If you’re suffering from depression, you’re likely to believe that your emotional state generates negative thoughts and expectations about the future. After all, depression can color everything, so it’s natural to assume that a negative outlook reflects your depressed mood. And that’s the conventional thinking among most of us in the mental health professions, as well. But for many people the reality is the other way around: It’s how you envision the future that can make you depressed.
A new study supports this. I was happy to come across it because it’s what I’ve observed and emphasized for years: Your vision of your future “self” shapes your mental health. Specifically, a positive vision of what you aspire towards –– a picture of what you’re aiming for, a sense of new possibility –– acts like a kind of psychological magnet. It pulls you towards it, helping you find the path that will take you there. Picturing what you strive towards can feel as though it has tether connected to you, steadily tugging you towards it. That generates positive energy and wellbeing.
But if you lack that vision of possibility, you’re likely to remain more stuck if you’re already depressed. Or you may become depressed, as the new research shows. And even if you’re not, you’ll tend to feel stagnant and flat-lined about some important dimension of your life –– your relationship, your career, your sense of purpose.

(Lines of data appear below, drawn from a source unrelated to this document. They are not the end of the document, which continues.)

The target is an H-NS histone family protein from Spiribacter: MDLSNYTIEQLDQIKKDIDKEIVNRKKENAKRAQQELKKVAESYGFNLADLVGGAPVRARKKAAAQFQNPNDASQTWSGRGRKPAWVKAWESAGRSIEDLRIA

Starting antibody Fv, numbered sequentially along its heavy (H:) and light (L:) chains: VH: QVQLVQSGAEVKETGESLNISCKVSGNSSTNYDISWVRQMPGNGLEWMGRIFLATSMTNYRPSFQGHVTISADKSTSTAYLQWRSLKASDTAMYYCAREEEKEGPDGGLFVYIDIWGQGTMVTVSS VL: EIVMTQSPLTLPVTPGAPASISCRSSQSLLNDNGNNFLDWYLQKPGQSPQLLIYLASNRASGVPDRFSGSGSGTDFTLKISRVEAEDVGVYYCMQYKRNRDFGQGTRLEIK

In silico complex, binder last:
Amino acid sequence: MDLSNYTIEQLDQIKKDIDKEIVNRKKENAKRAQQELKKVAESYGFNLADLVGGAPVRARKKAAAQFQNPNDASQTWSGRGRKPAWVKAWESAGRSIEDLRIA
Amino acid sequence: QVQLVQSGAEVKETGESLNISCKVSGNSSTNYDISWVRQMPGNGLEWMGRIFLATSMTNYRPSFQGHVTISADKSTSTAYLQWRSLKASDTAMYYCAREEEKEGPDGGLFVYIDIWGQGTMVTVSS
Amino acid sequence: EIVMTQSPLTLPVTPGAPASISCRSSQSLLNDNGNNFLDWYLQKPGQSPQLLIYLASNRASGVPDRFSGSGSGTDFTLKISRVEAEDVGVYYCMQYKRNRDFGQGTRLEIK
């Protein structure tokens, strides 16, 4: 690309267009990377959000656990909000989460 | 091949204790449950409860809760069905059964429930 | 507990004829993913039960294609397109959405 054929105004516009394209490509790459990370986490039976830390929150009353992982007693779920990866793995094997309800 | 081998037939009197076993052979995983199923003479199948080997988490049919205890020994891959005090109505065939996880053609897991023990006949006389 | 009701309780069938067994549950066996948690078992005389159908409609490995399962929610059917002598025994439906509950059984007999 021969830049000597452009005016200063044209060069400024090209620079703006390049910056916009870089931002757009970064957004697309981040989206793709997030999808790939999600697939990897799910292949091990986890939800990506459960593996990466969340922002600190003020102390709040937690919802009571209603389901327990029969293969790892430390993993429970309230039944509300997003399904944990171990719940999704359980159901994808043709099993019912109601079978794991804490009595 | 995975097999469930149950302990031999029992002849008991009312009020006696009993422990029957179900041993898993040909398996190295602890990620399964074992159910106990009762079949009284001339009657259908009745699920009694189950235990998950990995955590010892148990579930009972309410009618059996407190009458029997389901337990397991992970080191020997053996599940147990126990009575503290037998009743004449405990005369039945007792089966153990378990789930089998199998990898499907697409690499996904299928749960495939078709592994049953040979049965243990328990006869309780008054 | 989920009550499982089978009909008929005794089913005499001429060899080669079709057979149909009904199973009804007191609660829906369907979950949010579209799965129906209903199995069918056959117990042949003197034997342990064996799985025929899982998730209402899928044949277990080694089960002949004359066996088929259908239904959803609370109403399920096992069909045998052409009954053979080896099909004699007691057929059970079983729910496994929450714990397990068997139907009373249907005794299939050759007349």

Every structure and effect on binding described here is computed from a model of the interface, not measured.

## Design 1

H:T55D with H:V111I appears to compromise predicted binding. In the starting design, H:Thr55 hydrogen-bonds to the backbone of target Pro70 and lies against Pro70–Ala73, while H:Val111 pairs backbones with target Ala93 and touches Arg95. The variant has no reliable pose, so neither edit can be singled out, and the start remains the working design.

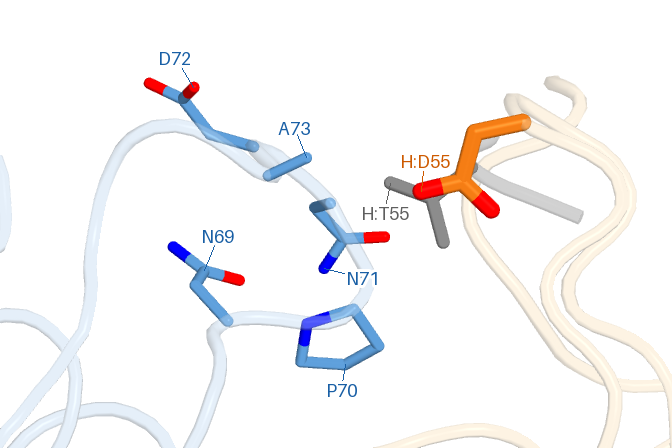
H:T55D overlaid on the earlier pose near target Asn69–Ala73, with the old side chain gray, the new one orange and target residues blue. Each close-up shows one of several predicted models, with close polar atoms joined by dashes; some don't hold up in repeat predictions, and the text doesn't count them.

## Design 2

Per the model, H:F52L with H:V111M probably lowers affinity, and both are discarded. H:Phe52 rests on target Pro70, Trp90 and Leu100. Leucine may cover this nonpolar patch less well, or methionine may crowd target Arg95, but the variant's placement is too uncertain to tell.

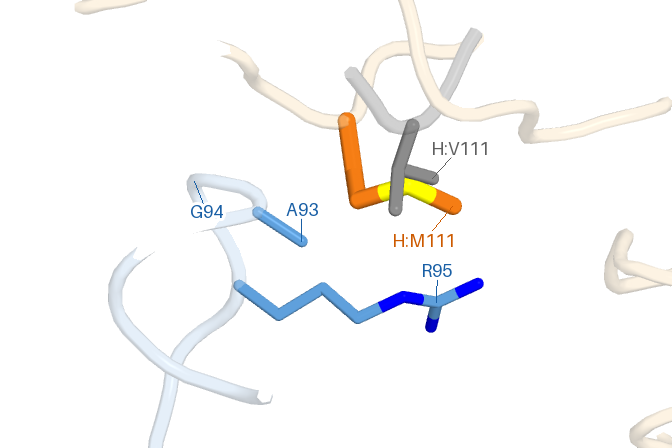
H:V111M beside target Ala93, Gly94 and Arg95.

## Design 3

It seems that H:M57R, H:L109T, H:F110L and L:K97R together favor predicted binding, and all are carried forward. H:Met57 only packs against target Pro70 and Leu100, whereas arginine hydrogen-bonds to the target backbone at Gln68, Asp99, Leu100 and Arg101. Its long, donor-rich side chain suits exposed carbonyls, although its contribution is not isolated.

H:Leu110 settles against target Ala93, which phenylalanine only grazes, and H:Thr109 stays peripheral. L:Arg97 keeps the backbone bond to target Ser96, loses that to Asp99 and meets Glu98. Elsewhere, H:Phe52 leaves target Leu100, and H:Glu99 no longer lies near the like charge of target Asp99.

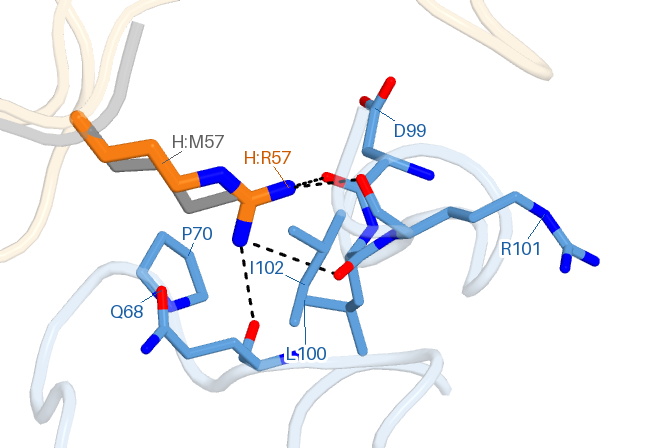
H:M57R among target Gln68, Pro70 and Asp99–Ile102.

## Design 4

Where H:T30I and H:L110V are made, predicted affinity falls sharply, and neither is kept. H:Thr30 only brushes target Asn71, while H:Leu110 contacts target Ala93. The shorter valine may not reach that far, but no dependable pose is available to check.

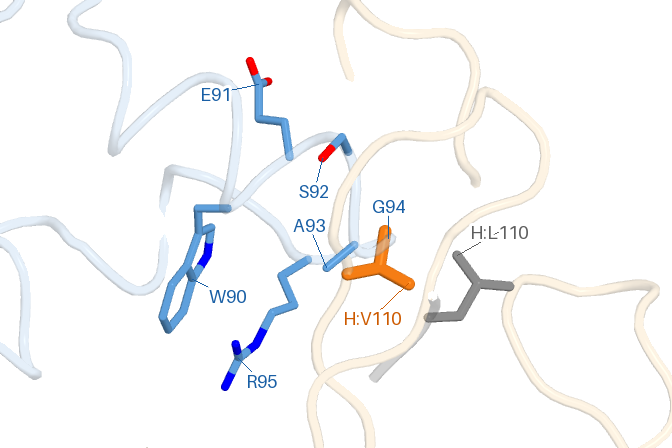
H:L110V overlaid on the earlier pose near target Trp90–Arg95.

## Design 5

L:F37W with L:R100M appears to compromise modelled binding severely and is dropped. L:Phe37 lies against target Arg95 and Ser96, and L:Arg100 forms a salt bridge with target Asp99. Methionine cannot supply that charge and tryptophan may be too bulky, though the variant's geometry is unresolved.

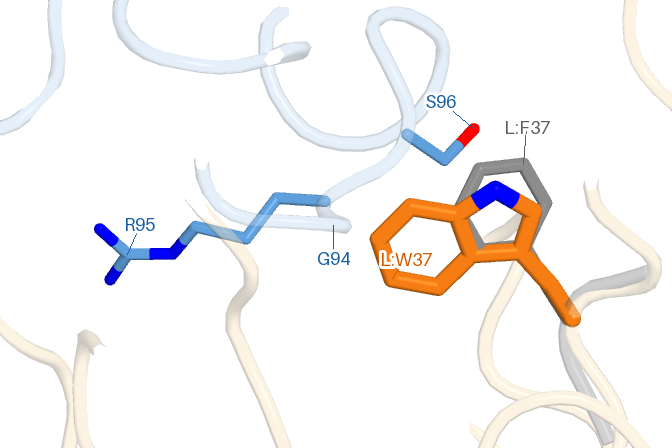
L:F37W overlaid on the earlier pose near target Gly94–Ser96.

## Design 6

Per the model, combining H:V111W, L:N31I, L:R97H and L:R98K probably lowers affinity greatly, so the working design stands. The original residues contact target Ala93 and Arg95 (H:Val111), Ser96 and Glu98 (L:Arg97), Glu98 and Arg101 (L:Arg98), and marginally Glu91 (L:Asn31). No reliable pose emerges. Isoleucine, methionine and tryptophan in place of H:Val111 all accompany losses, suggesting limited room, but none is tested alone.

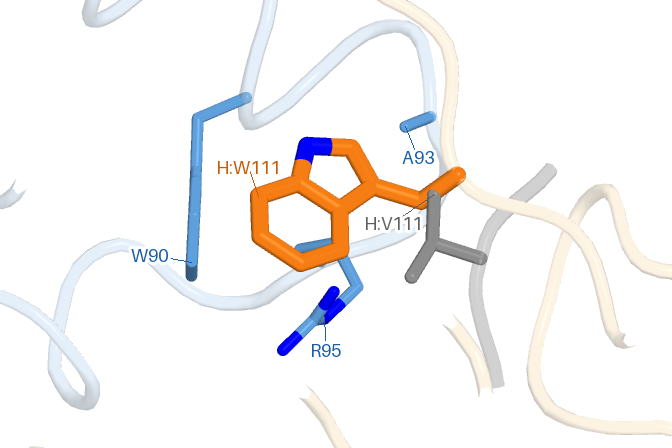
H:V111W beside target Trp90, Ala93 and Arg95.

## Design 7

The study I referred to was published in the British Journal of Clinical Psychology and conducted by researchers at the University of Pennsylvania. It concluded that a pessimistic view of the future may not be the result of depression but the cause of it. The researchers found that three kinds of pictures of the future, or “prospection,” can drive depression:
- poor generation of possible futures
- poor evaluation of possible future
- negative beliefs about the future
According to the researchers, “Prospection belongs front and center in the study of depression…(and) that faulty prospection does drive depression. An understanding of how prospection shapes psychopathology may enable researchers to create more effective treatments and help distressed individuals to create brighter futures.”